Publizitätsprinzip

Auch: Grundbuchpublizität · Offenkundigkeitsprinzip

Das Publizitätsprinzip besagt, dass Rechte an Grundstücken durch ihre Eintragung im Grundbuch für jedermann sichtbar und nachvollziehbar gemacht werden. Wer Einsicht ins Grundbuch nimmt, soll sich grundsätzlich auf dessen Inhalt verlassen können.

Ausführliche Erklärung

Das Publizitätsprinzip ist neben dem Bestimmtheitsgrundsatz und dem Spezialitätsgrundsatz eines der tragenden Ordnungsprinzipien des deutschen Sachenrechts. Es dient dazu, Rechtssicherheit im Grundstücksverkehr herzustellen: Da dingliche Rechte (Eigentum, Grundschulden, Dienstbarkeiten, Vorkaufsrechte etc.) für Dritte nicht "sichtbar" sind wie bei beweglichen Sachen, übernimmt das öffentliche Register – das Grundbuch – die Funktion, diese Rechte offenzulegen.

Zwei rechtliche Ausprägungen sind für die Praxis entscheidend:

  • Vermutung der Richtigkeit (§ 891 BGB): Was im Grundbuch eingetragen ist, wird zugunsten des Eingetragenen vermutet – der eingetragene Eigentümer gilt bis zum Beweis des Gegenteils als tatsächlicher Eigentümer.
  • Öffentlicher Glaube (§ 892 BGB): Wer im guten Glauben ein Recht von dem im Grundbuch eingetragenen Berechtigten erwirbt, wird auch dann geschützt, wenn dieser in Wirklichkeit nicht (mehr) berechtigt war – es sei denn, ein Widerspruch ist eingetragen oder die Unrichtigkeit ist dem Erwerber bekannt.
  • Einsichtsrecht: Grundbucheinsicht ist nach § 12 GBO nur bei berechtigtem Interesse möglich (z. B. Notar, finanzierende Bank, Kaufinteressent mit konkretem Erwerbsvorhaben) – das Register ist also "öffentlich", aber nicht voraussetzungslos für jedermann einsehbar.

Für Makler ist das Publizitätsprinzip die Grundlage dafür, dass ein aktueller Grundbuchauszug als verlässliche Informationsquelle für Eigentumsverhältnisse, Belastungen und Beschränkungen dient – und warum Käufer, Notare und Banken vor jedem Abschluss stets einen aktuellen Auszug einholen, statt sich auf Angaben des Verkäufers zu verlassen.

Beispiel aus der Praxis

Ein Kaufinteressent lässt sich vom Makler einen aktuellen Grundbuchauszug vorlegen und stellt fest, dass eine im Kaufvertragsentwurf nicht erwähnte Grunddienstbarkeit (Wegerecht) eingetragen ist.

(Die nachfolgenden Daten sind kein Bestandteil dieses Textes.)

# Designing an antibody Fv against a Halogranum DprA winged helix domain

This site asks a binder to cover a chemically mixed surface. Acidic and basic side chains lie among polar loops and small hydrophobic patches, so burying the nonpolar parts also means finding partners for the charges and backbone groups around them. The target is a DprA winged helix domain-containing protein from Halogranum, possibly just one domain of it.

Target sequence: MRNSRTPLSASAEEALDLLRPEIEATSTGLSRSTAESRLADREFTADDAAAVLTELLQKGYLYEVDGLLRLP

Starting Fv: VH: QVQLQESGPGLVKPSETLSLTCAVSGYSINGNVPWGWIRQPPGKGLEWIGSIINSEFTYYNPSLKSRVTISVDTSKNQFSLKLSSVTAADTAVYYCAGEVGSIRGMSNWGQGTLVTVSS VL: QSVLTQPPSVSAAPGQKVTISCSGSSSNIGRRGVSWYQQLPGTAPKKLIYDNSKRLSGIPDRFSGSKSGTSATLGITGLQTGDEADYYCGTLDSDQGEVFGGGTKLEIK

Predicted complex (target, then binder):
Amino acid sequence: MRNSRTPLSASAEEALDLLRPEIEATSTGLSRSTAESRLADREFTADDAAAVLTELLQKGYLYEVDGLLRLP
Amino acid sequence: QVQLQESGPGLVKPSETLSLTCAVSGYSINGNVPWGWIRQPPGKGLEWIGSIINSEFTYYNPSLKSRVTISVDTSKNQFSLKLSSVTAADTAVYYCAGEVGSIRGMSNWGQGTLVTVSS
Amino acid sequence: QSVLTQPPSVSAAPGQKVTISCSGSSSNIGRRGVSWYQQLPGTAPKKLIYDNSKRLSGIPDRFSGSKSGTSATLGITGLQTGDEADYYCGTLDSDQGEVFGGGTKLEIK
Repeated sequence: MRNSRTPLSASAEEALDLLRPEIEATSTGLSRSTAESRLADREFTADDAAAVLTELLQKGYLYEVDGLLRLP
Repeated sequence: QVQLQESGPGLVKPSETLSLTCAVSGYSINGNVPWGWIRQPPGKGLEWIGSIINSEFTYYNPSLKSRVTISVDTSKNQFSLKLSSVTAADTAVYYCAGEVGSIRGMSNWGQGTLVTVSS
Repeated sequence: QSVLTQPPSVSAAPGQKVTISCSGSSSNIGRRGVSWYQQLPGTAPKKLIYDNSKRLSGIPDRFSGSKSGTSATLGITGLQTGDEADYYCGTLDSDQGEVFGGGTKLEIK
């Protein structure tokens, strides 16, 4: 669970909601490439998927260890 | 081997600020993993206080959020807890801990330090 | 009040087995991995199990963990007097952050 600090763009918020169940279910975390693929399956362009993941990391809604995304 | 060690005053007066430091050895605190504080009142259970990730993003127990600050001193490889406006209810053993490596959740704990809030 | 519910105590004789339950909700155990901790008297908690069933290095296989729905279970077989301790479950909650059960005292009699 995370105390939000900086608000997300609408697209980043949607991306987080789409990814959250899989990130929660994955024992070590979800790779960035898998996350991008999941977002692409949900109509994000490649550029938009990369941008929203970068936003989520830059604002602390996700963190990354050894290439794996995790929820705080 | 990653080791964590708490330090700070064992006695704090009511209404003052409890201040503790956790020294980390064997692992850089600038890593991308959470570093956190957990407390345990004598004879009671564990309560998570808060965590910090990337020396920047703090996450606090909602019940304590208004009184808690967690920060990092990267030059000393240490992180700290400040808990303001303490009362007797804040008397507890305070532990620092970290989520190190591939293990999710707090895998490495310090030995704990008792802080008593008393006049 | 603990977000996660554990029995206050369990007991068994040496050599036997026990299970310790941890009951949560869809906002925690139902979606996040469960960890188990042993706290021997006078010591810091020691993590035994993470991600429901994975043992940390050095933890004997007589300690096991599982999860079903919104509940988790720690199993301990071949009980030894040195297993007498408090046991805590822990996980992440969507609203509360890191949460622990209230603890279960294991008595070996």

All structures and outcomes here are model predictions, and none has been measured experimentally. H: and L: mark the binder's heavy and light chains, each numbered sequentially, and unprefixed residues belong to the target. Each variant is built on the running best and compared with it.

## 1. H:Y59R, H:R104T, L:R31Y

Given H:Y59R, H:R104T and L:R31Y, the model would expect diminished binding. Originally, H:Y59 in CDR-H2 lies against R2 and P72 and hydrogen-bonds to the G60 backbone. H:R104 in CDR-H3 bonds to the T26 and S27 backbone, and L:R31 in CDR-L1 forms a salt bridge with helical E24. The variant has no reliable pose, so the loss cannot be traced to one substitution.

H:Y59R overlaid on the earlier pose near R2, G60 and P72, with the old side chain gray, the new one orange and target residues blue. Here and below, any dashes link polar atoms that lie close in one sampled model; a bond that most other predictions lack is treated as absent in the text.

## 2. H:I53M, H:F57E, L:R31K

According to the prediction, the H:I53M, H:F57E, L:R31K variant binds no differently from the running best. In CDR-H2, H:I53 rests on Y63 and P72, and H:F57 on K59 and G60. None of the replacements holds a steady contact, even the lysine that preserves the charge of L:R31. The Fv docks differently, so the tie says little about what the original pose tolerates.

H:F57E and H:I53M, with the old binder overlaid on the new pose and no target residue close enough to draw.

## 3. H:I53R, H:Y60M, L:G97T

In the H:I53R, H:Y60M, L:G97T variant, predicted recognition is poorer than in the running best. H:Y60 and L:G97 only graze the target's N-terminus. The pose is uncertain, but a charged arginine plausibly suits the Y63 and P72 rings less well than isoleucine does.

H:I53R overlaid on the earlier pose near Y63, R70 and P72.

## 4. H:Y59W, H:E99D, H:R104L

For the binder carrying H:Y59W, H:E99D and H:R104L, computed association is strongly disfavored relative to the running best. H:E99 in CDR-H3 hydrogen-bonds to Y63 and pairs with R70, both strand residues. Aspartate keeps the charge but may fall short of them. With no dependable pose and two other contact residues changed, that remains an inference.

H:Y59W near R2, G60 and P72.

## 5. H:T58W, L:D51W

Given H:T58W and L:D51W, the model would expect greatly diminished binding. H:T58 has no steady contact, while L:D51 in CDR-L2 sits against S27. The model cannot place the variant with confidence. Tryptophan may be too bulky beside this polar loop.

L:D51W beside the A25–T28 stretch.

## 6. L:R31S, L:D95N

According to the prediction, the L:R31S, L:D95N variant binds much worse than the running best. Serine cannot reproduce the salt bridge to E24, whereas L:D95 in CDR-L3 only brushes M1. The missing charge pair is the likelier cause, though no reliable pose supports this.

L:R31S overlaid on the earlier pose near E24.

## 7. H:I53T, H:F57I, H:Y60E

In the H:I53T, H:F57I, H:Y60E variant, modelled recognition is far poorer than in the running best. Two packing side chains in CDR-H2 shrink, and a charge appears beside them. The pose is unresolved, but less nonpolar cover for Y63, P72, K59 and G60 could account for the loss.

Dank des Publizitätsprinzips kann er sich auf diese Eintragung verlassen und muss die Belastung bei seiner Kaufentscheidung berücksichtigen, unabhängig davon, was der Verkäufer mündlich zugesichert hat.

Rechtsgrundlage

  • § 891 BGB – gesetzliche Vermutung, dass die im Grundbuch eingetragenen Rechte tatsächlich bestehen.
  • § 892 BGB – öffentlicher Glaube des Grundbuchs zugunsten gutgläubiger Erwerber.
  • § 12 GBO – Regelung der Einsichtnahme in das Grundbuch bei berechtigtem Interesse.